Nonzero eigenvalues of A* A and A A* coincide, so singular values can be obtained from either product.

Briefing Cornell Notes

Briefing

Singular value decomposition (SVD) can be built systematically from eigenvectors of either A* A or A A*, without any “magic.” The core insight is that A* A and A A* share the same nonzero eigenvalues, so their square roots become the singular values of A. That order-independence matters because it lets the algorithm choose whichever diagonalization is easiest, then reconstruct the full SVD using unitary matrices on both sides.

For any rectangular complex matrix A, the SVD writes A as U Σ V*, where U and V are unitary (or unitary-sized after padding), and Σ is diagonal (rectangular-shaped) with singular values s1, s2, … on the diagonal in decreasing order. The singular values are nonnegative real numbers obtained as s_i = sqrt(λ_i), where λ_i are eigenvalues of A* A (equivalently, of A A*). The nonzero eigenvalues match because if A* A v = λ v with λ ≠ 0, then multiplying by A gives A A* (A v) = λ (A v), producing the same λ for the other product; the reverse direction works similarly. The only difference between A* A and A A* is how many trailing zeros appear.

The algorithm proceeds in clear steps. First compute A* A and find its eigenvalues λ1 ≥ λ2 ≥ … ≥ λn, repeating according to multiplicity. Next form an orthonormal eigenbasis for A* A using the spectral theorem for normal (self-adjoint) matrices, producing a unitary matrix V. Let r be the rank of A* A, equivalently the count of nonzero eigenvalues. Then define the singular values s_j = sqrt(λ_j) for j = 1,…,r and place them into Σ. The remaining task is constructing U. For each j ≤ r, compute u_j from v_j via u_j = (1/s_j) A v_j, which normalizes the vectors automatically because the eigenvalue relation forces ||A v_j|| to equal s_j. For indices beyond r, fill out U with additional orthonormal vectors (or pad with zeros in Σ) so that U has the correct size.

An explicit 2×2 example makes the procedure concrete. Take A = [[1, √3],[2, 1]]. Compute A* A to get eigenvalues 6 and 2. The corresponding eigenvectors of A* A are normalized to form v1 and v2. The singular values become √6 and √2. Then u1 and u2 are obtained by multiplying A by v1 and v2 and dividing by the corresponding singular values, yielding orthonormal columns for U. With U, Σ = diag(√6, √2), and V* assembled, the SVD is complete. The result is not just “diagonalization,” because Σ must be nonnegative on its diagonal and the decomposition uses unitary matrices on both the left and right.
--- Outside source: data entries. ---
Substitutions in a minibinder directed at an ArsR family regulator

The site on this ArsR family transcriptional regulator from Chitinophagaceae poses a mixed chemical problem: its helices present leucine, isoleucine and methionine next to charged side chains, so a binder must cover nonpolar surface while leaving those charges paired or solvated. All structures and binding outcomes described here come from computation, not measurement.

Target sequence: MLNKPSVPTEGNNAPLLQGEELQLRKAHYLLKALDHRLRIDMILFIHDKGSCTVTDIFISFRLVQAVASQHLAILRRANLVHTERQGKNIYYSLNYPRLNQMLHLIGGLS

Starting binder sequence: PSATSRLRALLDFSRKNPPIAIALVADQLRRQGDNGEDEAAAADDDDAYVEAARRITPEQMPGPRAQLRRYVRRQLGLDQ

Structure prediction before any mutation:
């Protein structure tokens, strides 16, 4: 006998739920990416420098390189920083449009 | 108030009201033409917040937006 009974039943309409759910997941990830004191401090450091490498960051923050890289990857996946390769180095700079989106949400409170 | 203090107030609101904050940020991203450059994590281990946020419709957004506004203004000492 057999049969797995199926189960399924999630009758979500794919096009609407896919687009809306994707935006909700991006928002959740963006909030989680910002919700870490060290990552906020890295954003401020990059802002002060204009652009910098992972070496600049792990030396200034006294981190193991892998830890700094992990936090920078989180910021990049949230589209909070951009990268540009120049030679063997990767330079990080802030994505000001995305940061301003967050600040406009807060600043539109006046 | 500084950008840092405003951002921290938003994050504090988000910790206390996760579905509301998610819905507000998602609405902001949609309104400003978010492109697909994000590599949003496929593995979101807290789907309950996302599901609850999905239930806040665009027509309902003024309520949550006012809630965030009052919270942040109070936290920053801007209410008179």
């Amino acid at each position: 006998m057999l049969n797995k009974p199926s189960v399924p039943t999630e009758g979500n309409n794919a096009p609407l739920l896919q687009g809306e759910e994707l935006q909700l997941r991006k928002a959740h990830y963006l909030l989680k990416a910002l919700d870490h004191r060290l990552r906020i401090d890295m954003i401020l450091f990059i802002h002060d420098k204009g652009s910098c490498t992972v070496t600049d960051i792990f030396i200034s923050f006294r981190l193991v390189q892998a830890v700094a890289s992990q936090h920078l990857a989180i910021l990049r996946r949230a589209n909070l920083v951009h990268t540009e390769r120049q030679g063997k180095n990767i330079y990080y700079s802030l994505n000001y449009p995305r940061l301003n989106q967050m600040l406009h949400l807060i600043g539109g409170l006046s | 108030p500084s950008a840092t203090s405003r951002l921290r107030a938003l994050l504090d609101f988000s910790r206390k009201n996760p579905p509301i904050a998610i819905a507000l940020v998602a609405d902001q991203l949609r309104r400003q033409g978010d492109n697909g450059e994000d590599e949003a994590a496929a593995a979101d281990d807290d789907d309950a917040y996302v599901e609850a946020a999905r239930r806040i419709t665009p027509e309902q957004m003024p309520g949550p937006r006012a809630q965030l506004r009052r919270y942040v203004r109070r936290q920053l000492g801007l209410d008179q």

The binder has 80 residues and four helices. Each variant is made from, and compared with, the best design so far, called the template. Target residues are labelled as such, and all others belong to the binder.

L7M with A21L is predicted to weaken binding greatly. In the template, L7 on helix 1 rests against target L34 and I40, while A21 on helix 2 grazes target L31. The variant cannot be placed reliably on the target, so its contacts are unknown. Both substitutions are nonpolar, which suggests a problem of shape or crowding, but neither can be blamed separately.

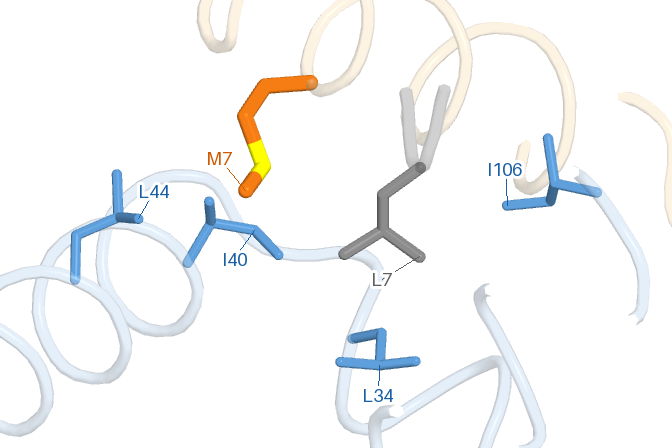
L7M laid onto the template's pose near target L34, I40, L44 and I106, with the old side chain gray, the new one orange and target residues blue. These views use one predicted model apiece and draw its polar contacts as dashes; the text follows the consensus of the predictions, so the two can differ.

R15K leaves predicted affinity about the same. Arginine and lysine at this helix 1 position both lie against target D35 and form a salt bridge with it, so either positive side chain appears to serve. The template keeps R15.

Overall, the SVD algorithm reduces to diagonalizing a normal matrix (A* A or A A*), taking square roots of eigenvalues, and using A to transfer eigenvectors into the left singular vectors. That structure is what makes SVD both computationally reliable and broadly useful in applications.

Cornell Notes

Singular value decomposition expresses any complex matrix A as A = U Σ V*, where U and V are unitary and Σ is diagonal (rectangular) with nonnegative entries. The singular values are the square roots of the eigenvalues of A* A (or equivalently A A*), and the nonzero eigenvalues match between these two products. The algorithm starts by diagonalizing A* A: compute its eigenvalues λ1,…,λn and build an orthonormal eigenbasis to form V. If r is the rank of A* A, then s_j = sqrt(λ_j) for j ≤ r populate Σ. The left singular vectors come from u_j = (1/s_j) A v_j, and any remaining columns of U are filled to complete an orthonormal basis.

Why do A* A and A A* produce the same nonzero eigenvalues, and why does that matter for SVD?

If A* A v = λ v with λ ≠ 0, multiplying by A gives A A* (A v) = λ (A v). Since λ is unchanged and A v ≠ 0 when λ ≠ 0, λ is also an eigenvalue of A A*. Reversing the argument shows the nonzero eigenvalues coincide in both directions. For SVD, this means the singular values—defined as square roots of those eigenvalues—do not depend on whether the algorithm diagonalizes A* A or A A*; only the number of trailing zeros can differ.

How does the algorithm determine the singular values and where do they go in Σ?

After computing A* A, the eigenvalues λ1,…,λn are ordered so λ1 ≥ λ2 ≥ … ≥ λn, and they are real and nonnegative because A* A is self-adjoint. The singular values are s_j = sqrt(λ_j). If r is the rank of A* A (equivalently, the number of nonzero λ_j), then Σ has s_1,…,s_r on its diagonal and zeros afterward.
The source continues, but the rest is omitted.